Вжикнул, раздернул молнию — в бензиновую затхлость салона рванула такая ароматная свежесть, что пассажиры завертели головами. Сумка была набита душистыми темно-красными яблоками. Вынул гигантский рубиновый плод и протянул соседке. Дружелюбно, широко, обнажив ярко-красные, как кровь, десны, улыбнулся. Крепко встряхнул Ларисину руку: «Анис».
Лариса не поняла:
— Сорт яблок?
— Нет. Зовут Анис.
Действительно, южные, теплолюбивые люди любят экзотические имена: Адонис, Талант, Алмаз… Он засмеялся от едва сдерживаемого, бьющего в нем избытка молодой радостной энергии. Вынул глянцевый журнал.
— Ха- ка- ма- да, — прочел громко по слогам. — Не фамилия, а шарада. Мой первый слог похож на смех, второй мой слог в серёдке алфавита… Все вместе — модная женщина-политик. — И после паузы: — Вот тут в именнике пишут: все Ирины и Марины — стервы. Это правда?
По-русски говорил он прекрасно, без акцента.
* * *
Стемнело. Под потолком зажглись тусклые лампочки, от которых в салоне только сгустилась тьма. Пассажиры располагались на долгую ночь. Лариса расстегнула плащ, отерла лицо и шею домашним огуречным лосьоном. Незаметным движением ослабила крючки на тугом бюстгальтере.
Беспомощно подергала заевший рычажок, опускающий кресло. Анис потянулся помочь. Как получилось, что его резиновые губы оказались близко к ее рту, она не успела сообразить. Как не успела понять, что уже находится в кольце его цепких рук, будто перышко рванувших на себя ее не худенькое тело.
Ему пришлось унимать ее: «Тихо, тихо, не торопись, испортишь весь кайф.
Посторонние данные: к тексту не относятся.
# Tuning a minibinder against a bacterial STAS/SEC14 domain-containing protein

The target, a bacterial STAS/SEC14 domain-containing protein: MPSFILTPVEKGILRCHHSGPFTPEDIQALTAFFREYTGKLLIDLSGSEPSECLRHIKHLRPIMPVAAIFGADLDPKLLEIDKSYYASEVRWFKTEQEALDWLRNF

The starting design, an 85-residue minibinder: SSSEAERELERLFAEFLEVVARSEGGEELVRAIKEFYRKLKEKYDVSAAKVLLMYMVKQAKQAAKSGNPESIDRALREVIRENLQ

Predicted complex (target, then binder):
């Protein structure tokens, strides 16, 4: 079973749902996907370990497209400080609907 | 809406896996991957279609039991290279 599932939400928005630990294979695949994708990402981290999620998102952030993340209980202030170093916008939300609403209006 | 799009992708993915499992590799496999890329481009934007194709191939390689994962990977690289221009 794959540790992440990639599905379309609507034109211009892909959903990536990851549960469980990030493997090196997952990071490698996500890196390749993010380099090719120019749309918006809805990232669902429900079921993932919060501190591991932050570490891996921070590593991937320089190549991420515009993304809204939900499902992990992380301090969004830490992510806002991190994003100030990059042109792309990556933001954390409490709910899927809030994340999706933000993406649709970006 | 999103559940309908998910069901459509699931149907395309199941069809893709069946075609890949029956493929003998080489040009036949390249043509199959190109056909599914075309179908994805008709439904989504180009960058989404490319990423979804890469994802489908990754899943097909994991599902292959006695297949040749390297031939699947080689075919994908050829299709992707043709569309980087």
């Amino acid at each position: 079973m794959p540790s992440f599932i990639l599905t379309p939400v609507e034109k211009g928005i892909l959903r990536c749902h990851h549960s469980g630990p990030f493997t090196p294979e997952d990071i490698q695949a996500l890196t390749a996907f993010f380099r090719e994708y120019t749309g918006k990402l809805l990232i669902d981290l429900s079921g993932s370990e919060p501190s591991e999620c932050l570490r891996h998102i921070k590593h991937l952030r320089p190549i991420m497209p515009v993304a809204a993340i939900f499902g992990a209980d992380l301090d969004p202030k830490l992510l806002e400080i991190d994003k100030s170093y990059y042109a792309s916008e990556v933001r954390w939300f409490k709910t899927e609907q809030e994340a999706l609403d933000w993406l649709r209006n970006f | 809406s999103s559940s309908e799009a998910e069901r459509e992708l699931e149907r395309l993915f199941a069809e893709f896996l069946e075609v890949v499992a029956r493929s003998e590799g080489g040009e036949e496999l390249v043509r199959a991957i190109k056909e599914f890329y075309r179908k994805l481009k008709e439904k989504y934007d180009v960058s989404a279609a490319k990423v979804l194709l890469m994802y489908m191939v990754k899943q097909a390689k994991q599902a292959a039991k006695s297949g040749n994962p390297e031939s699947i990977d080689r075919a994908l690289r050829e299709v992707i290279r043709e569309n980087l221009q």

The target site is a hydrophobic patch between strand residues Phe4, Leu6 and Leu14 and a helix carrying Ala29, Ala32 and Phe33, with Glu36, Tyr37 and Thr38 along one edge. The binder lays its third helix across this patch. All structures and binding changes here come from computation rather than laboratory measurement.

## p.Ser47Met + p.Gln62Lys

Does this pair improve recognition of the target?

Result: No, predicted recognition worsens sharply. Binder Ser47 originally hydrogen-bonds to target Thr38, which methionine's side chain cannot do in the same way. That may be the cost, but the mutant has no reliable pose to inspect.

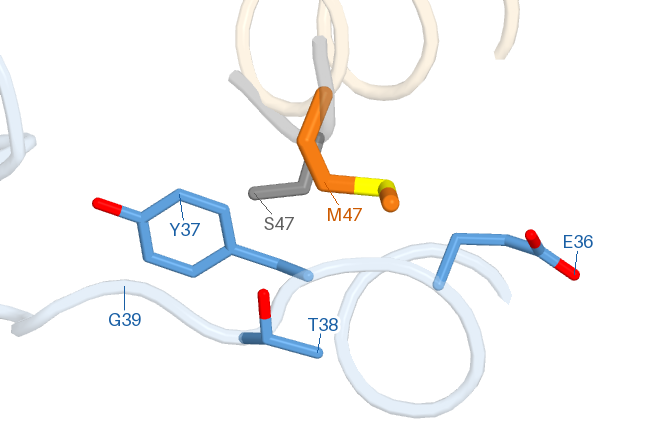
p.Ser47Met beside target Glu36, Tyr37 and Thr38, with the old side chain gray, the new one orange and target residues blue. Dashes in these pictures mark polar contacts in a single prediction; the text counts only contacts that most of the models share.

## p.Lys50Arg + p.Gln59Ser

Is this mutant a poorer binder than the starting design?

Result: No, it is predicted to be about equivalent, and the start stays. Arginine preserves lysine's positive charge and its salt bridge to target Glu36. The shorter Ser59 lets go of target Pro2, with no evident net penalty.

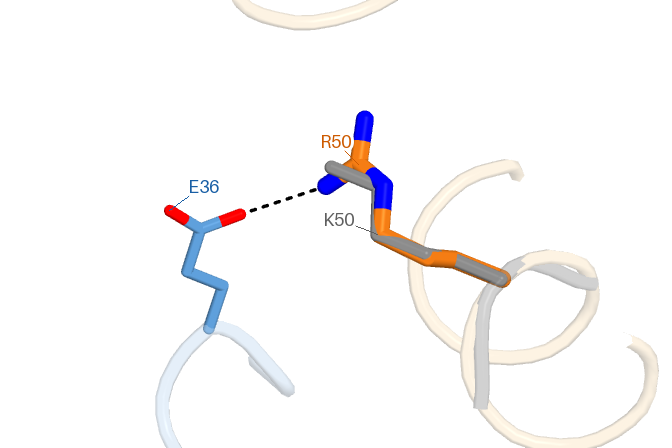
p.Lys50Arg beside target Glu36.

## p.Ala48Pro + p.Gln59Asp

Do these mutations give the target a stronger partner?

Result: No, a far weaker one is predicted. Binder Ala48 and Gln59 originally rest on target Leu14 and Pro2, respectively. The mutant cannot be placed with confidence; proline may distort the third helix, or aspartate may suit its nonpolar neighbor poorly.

Все успеем, вся ночь наша». И, огнедышащим ртом лаская ее ухо, шепнул:
— Пишут, все Ларисы тоже стервы. Люблю стерв, вы злые в постели.
Остроту ощущению добавляло то, что рядом на расстоянии вытянутой руки вокруг сидели десятки людей. И еще сладко- мучительная скованность телодвижений в крохотной плоскости, ограниченной полуопущенными креслами.
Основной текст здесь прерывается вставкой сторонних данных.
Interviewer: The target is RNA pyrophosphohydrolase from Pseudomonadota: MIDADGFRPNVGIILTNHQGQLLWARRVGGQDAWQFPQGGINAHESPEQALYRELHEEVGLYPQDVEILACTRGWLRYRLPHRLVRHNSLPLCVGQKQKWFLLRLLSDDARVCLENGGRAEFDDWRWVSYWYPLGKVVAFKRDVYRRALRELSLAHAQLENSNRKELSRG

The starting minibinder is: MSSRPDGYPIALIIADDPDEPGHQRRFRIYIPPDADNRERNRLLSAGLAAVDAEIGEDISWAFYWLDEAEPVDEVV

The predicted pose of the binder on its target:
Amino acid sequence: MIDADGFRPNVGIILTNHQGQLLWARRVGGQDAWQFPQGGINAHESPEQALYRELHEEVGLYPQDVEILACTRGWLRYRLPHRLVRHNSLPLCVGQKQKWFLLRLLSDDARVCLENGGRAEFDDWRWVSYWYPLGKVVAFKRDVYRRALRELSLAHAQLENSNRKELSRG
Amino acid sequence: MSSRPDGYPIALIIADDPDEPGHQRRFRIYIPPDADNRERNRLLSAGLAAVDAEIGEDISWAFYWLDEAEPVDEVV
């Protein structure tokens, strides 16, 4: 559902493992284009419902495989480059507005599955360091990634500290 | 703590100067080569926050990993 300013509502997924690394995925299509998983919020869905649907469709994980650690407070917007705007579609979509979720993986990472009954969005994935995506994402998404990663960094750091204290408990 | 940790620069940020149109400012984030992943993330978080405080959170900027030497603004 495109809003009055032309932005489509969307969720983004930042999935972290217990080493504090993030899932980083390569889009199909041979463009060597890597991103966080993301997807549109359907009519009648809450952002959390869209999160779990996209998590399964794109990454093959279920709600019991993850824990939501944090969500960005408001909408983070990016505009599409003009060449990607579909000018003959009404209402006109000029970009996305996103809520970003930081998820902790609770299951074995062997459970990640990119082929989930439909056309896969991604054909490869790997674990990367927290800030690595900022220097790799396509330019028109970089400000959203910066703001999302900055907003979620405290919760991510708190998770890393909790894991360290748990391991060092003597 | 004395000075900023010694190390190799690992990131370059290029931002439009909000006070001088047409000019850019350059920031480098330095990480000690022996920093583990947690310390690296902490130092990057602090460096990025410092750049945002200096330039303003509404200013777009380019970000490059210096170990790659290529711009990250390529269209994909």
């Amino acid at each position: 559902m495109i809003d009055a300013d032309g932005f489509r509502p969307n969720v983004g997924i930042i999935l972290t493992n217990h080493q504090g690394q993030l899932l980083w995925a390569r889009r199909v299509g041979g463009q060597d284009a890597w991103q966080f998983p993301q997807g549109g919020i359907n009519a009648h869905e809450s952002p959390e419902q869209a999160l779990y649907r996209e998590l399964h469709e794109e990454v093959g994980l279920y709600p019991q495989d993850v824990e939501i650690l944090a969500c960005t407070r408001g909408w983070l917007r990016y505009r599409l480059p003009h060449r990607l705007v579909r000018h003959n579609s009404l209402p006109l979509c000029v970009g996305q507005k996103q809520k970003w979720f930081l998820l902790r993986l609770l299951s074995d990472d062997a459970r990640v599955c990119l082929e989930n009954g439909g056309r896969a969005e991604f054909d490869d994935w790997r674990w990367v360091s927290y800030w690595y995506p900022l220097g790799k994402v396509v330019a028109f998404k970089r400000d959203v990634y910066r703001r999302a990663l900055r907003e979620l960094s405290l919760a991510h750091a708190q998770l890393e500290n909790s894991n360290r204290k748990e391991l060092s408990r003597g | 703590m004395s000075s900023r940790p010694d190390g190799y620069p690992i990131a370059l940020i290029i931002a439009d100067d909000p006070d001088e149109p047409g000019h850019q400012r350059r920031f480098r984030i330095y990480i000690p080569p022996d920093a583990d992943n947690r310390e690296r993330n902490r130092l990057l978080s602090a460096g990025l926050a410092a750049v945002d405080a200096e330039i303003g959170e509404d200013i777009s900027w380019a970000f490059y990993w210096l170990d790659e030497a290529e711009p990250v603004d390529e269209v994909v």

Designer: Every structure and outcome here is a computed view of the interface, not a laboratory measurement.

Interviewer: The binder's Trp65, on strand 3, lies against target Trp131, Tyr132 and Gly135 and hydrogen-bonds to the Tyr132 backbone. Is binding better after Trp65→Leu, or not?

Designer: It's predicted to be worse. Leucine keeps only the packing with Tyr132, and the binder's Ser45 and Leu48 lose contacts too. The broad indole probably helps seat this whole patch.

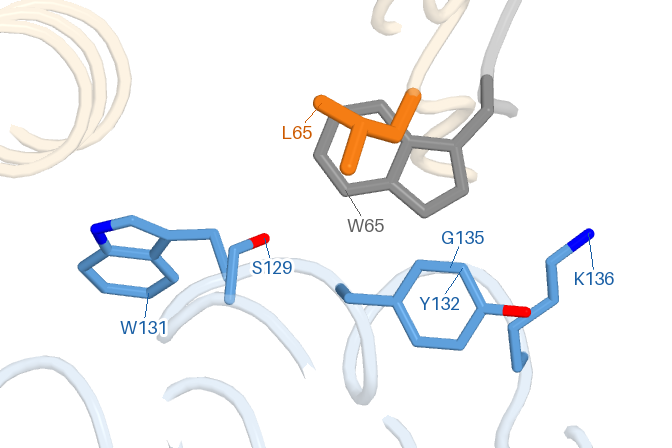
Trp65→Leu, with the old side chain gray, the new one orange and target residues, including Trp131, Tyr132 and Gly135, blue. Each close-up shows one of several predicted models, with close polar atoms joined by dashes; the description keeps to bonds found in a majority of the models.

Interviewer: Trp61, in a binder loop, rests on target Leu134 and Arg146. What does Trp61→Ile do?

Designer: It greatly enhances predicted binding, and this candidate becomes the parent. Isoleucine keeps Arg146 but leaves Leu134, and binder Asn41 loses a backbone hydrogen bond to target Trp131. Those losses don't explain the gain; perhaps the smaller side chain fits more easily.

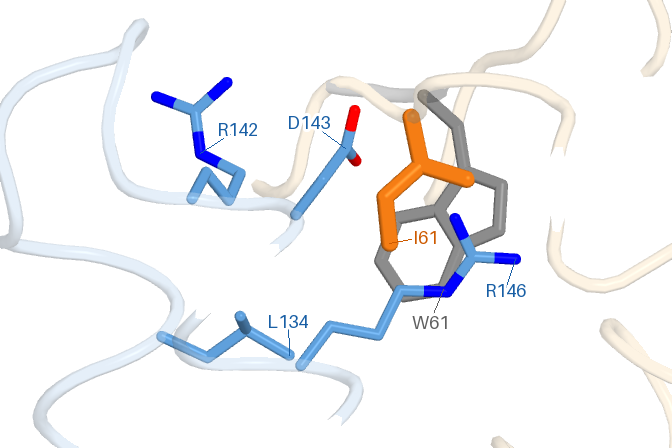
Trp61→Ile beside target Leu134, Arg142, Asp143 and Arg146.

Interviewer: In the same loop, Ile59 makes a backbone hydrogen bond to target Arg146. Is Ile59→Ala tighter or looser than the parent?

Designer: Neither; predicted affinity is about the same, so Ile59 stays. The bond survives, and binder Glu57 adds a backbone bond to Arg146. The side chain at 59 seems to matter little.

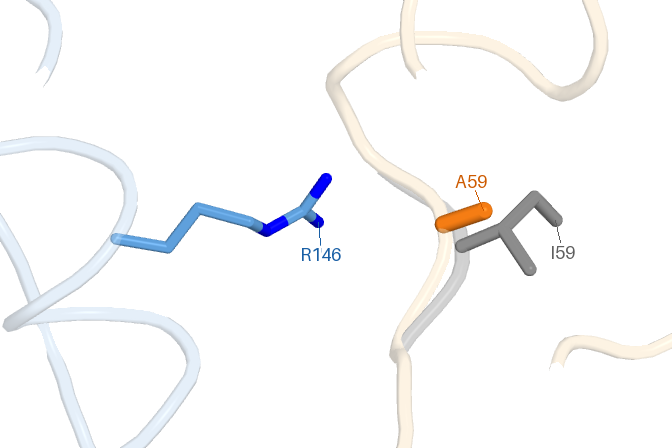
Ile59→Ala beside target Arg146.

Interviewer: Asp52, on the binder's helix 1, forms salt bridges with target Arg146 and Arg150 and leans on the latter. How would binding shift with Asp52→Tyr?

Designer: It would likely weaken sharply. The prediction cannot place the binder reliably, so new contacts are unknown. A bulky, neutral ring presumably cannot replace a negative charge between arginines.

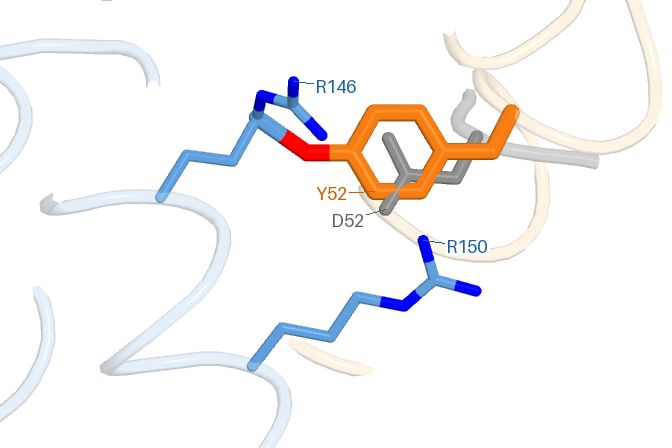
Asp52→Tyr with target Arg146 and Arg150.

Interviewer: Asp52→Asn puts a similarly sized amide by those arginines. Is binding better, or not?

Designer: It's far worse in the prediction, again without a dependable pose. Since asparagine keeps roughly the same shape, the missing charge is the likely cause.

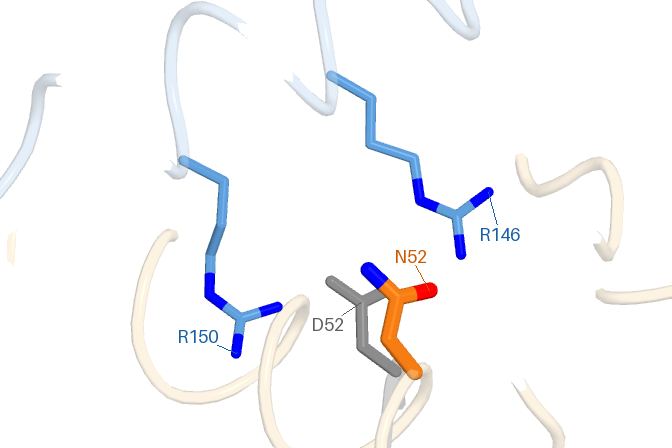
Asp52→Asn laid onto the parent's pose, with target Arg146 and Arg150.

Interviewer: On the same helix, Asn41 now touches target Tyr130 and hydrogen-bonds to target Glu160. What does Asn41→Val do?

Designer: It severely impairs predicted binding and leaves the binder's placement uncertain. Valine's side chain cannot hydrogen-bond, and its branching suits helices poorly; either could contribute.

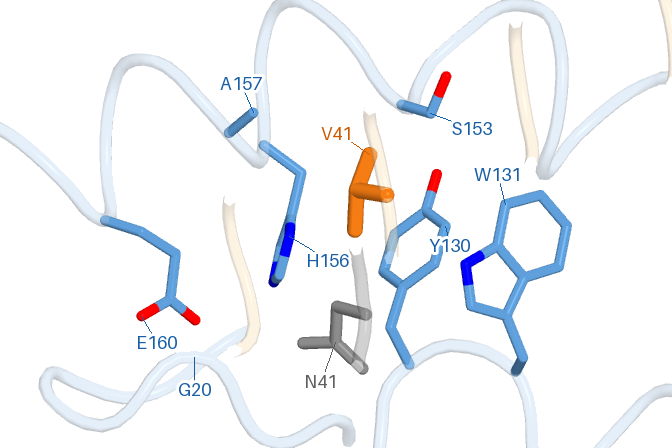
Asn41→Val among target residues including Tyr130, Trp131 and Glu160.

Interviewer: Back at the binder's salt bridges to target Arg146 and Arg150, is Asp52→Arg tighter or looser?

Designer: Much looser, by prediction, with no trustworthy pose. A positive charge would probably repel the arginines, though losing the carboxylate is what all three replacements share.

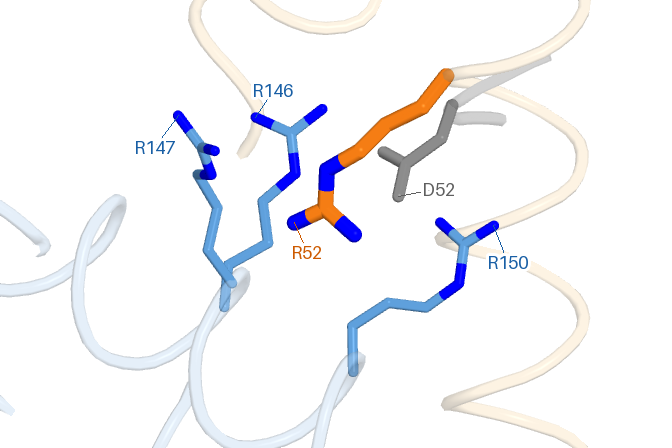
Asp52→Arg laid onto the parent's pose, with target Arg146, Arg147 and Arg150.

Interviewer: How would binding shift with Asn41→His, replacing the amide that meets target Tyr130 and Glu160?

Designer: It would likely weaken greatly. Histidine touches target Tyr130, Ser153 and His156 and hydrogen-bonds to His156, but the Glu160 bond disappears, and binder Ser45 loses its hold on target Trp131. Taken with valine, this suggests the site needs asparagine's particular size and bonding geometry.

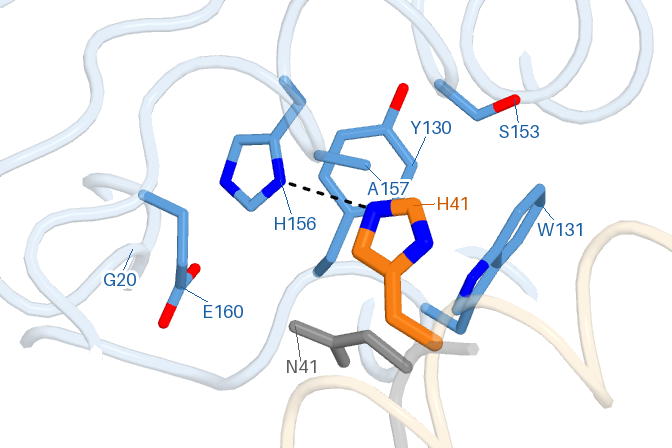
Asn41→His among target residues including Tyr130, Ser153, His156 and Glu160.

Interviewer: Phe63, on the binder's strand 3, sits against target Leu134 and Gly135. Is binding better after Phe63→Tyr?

Положив голову на Ларисины колени, он не отрывал темного взгляда от ее глаз, погружая ее освобожденную от одежд грудь глубоко в рот, в ласки грубого жадного языка; менял то одну грудь, то другую, чтобы обе не были обижены.
Постепенно безмолвный диалог их губ, рук и тел переместился ниже. Ларисины белеющие в темноте полные ноги проявляли чудеса акробатики: вздымались и опадали, запрокидывались и раскрывались под самыми невообразимыми углами, в абсолютно неестественных, не свойственных человеческому телу ракурсах.
Она вся была чудовищным тропическим цветком, плотоядно выворачивающим наизнанку пульсирующее, налившееся кровью нутро; облекала собою жертву, молниеносно втягивала и намертво захлопывалась, чтобы тут же разомкнуться, вытолкнуть — и снова безжалостно и мощно втянуть.